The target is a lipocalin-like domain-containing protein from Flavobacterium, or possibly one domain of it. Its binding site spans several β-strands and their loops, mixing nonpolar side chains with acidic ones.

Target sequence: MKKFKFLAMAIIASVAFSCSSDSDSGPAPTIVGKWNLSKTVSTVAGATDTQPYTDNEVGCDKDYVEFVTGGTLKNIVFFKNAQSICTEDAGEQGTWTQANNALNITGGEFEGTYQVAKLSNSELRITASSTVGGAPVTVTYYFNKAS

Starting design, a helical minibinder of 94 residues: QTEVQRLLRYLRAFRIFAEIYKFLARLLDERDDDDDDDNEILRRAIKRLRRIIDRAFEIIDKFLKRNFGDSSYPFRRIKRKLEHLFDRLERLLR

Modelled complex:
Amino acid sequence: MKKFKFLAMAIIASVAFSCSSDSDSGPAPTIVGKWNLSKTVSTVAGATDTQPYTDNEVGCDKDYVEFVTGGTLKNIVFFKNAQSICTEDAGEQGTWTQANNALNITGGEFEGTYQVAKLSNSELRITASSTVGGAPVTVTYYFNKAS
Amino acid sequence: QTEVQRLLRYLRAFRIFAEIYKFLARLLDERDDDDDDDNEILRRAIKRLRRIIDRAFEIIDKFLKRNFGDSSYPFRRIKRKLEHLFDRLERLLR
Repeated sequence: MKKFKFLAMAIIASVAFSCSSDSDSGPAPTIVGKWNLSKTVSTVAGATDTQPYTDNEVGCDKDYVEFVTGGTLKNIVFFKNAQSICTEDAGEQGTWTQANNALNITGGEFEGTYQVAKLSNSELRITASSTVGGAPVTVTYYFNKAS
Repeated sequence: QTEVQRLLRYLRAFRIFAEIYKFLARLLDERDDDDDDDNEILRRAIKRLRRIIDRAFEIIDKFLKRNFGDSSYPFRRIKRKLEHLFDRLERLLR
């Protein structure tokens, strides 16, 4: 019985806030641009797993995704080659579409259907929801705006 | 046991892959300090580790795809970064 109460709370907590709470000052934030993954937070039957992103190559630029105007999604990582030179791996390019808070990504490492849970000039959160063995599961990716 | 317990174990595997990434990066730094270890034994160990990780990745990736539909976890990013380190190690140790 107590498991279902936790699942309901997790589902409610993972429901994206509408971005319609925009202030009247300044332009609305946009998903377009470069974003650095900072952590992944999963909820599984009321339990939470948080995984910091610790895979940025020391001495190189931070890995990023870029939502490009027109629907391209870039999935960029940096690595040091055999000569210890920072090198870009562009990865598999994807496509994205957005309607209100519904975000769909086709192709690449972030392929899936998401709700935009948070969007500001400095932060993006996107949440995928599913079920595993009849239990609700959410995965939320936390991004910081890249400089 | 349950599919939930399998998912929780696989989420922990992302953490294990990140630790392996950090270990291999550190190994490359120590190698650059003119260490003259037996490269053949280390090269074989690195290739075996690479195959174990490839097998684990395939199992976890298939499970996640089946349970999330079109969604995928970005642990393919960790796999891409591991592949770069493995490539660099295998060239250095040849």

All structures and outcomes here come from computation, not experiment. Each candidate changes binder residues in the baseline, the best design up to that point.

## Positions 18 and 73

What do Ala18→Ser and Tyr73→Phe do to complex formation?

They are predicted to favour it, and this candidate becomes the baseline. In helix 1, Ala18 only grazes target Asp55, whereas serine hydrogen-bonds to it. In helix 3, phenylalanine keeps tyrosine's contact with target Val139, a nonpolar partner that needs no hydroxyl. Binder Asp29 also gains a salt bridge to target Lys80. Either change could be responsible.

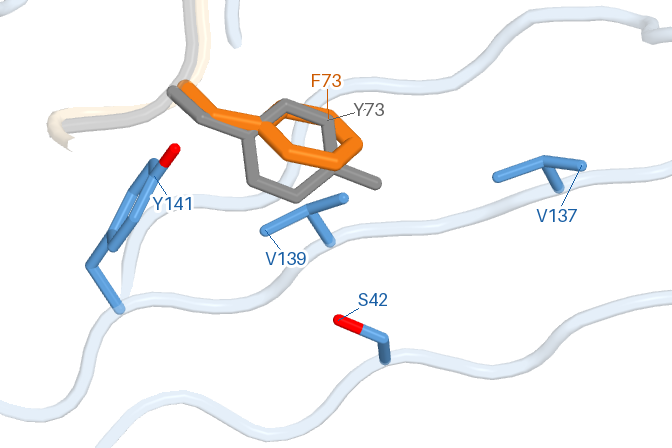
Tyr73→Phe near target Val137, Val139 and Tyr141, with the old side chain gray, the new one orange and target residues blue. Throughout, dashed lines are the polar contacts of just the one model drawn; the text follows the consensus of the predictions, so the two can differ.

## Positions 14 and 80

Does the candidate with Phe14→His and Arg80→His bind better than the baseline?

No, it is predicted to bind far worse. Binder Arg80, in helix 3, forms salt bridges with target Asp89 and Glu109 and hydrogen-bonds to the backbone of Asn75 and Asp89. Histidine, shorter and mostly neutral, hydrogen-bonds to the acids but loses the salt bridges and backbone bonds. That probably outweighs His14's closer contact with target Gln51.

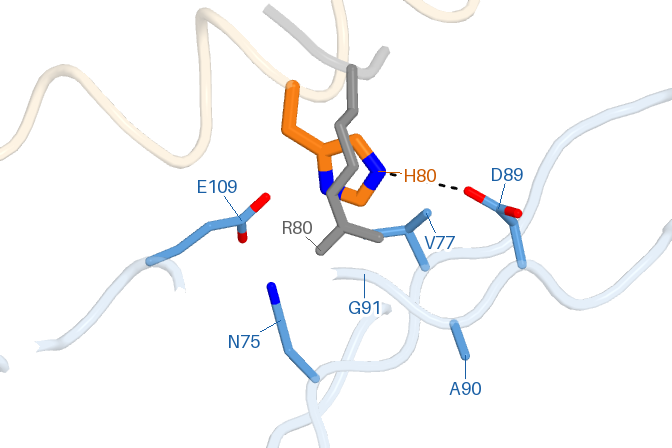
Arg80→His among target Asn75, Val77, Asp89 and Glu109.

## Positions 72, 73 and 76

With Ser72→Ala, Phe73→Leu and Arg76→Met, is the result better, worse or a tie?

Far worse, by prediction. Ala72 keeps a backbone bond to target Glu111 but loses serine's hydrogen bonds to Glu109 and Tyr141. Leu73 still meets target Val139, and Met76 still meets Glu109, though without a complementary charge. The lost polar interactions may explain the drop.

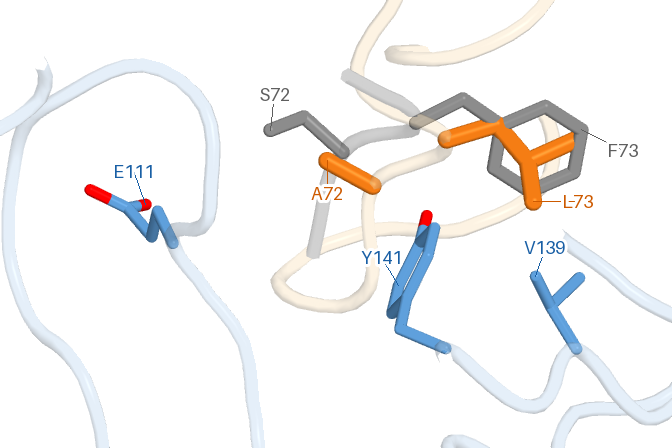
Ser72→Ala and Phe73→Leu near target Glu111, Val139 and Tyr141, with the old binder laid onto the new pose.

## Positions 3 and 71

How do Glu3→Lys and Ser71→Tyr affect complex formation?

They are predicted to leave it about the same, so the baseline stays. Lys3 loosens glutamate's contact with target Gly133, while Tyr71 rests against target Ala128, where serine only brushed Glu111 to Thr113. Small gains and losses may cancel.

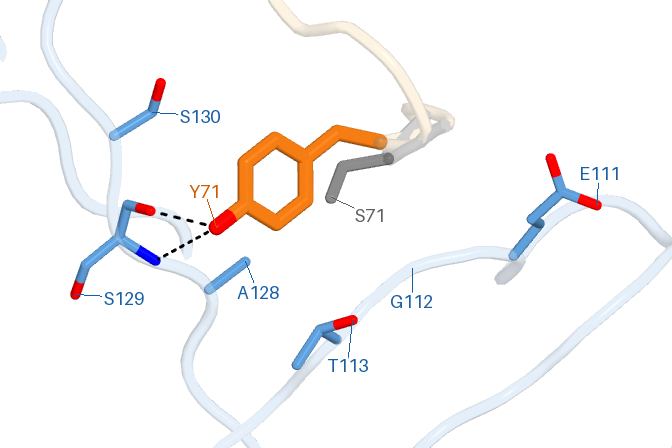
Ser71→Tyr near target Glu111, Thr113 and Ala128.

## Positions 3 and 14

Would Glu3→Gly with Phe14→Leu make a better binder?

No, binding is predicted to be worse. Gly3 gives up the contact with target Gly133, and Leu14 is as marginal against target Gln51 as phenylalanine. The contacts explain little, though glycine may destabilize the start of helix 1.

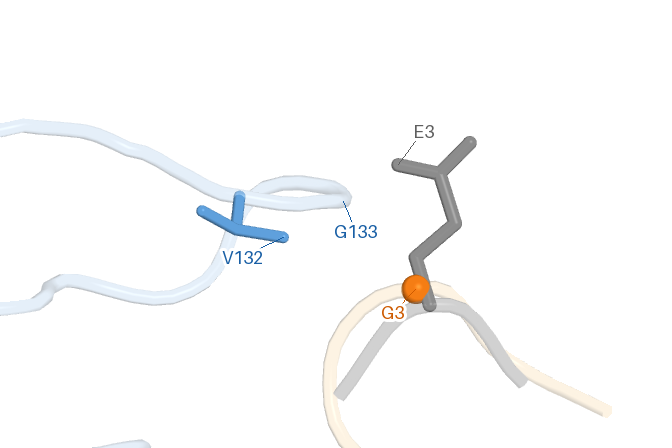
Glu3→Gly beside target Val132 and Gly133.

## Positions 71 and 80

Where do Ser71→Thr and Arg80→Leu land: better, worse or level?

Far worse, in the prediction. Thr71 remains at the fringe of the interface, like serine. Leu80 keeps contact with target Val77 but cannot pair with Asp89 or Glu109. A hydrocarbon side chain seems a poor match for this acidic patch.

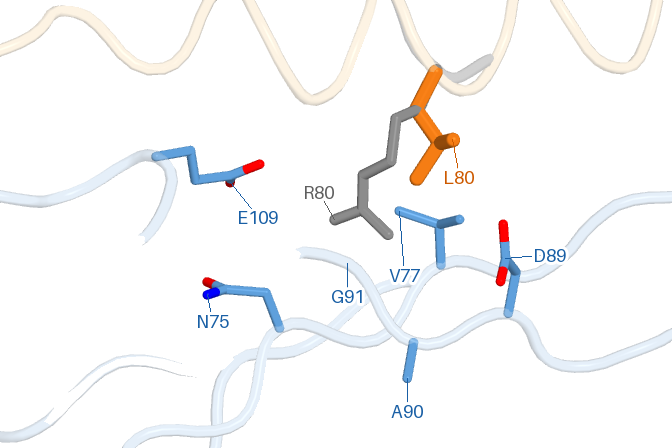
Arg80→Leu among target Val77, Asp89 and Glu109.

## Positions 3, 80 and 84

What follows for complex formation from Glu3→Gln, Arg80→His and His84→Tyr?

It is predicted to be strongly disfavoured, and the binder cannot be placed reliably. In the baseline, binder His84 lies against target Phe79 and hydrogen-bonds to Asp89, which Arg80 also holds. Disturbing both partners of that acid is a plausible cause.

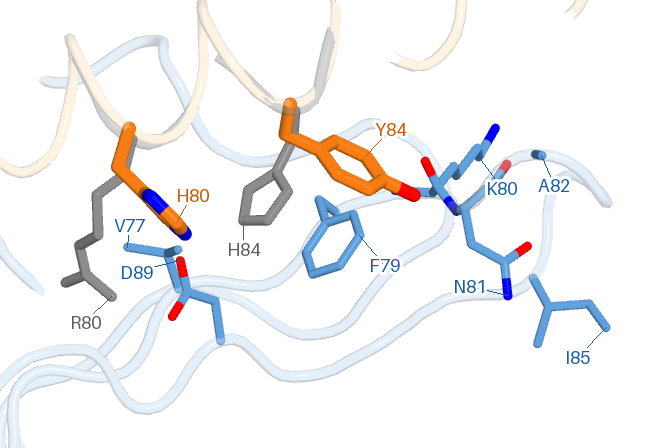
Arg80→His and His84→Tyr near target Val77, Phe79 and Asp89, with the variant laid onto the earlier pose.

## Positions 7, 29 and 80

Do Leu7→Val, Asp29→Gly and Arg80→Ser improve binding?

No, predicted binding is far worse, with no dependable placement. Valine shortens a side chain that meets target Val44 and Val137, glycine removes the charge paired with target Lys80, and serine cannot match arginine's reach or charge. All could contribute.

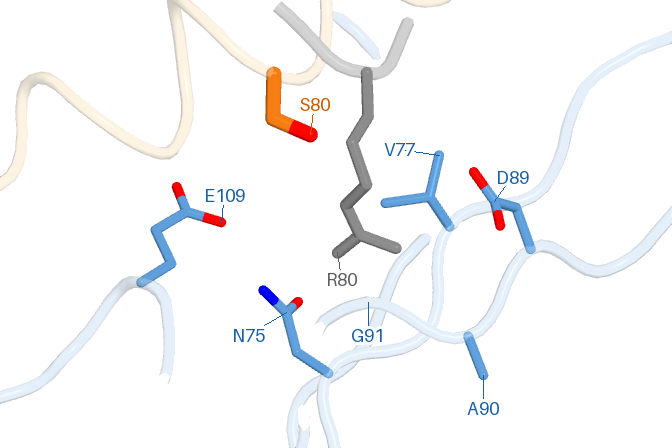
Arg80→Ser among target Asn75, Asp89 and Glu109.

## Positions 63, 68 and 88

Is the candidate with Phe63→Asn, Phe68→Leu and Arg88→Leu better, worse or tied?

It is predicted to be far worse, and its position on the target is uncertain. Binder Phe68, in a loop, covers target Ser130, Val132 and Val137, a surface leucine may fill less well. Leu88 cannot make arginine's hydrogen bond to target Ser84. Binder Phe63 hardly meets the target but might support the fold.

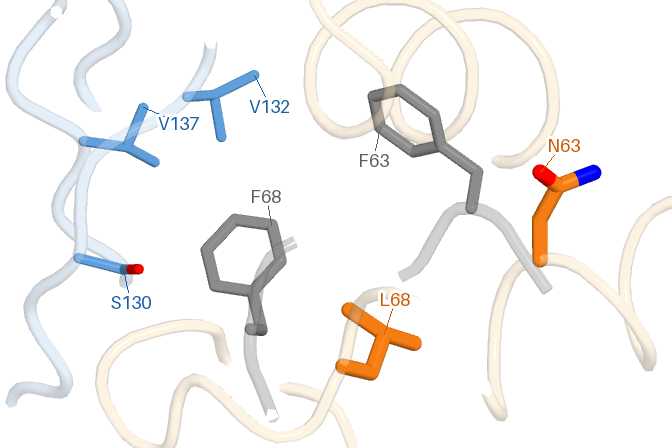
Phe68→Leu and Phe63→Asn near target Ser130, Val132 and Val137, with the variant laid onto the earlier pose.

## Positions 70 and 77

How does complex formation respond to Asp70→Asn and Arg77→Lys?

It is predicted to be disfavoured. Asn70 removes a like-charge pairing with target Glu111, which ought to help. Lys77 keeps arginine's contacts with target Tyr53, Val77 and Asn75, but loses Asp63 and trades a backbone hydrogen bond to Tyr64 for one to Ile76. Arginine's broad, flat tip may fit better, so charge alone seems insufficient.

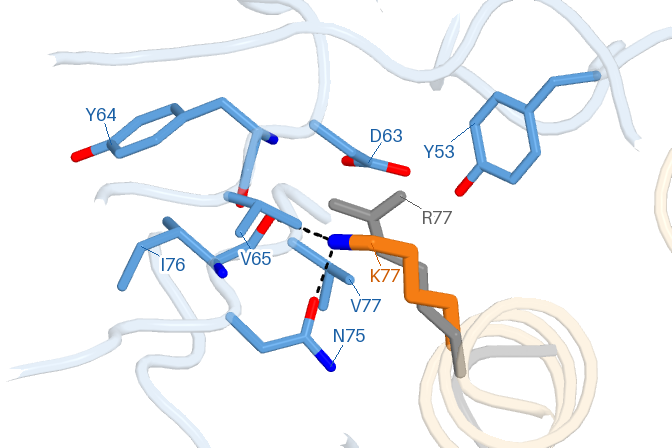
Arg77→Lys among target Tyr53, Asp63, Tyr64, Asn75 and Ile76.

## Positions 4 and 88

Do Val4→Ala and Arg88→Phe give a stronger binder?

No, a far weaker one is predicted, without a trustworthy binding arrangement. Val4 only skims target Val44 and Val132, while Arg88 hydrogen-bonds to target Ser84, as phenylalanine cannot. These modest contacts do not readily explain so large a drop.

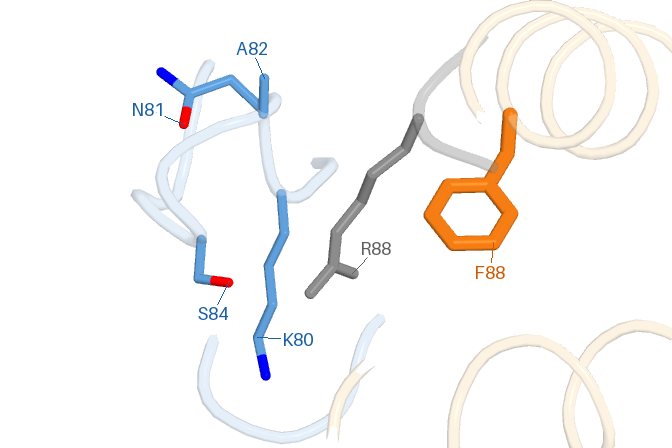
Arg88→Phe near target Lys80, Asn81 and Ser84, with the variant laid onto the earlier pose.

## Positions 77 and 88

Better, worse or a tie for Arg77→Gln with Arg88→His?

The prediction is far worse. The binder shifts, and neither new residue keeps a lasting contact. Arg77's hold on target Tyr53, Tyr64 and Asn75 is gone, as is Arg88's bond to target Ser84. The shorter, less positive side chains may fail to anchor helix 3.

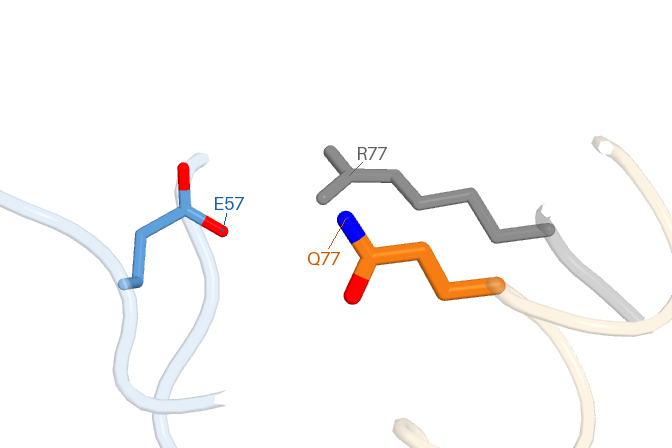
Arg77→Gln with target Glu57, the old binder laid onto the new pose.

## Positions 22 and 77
· · ·
Task requirements:
Where in the records above does the word "glycine" appear? Copy each line that holds it.

Problem solution:
No, binding is predicted to be worse. Gly3 gives up the contact with target Gly133, and Leu14 is as marginal against target Gln51 as phenylalanine. The contacts explain little, though glycine may destabilize the start of helix 1.
No, predicted binding is far worse, with no dependable placement. Valine shortens a side chain that meets target Val44 and Val137, glycine removes the charge paired with target Lys80, and serine cannot match arginine's reach or charge. All could contribute.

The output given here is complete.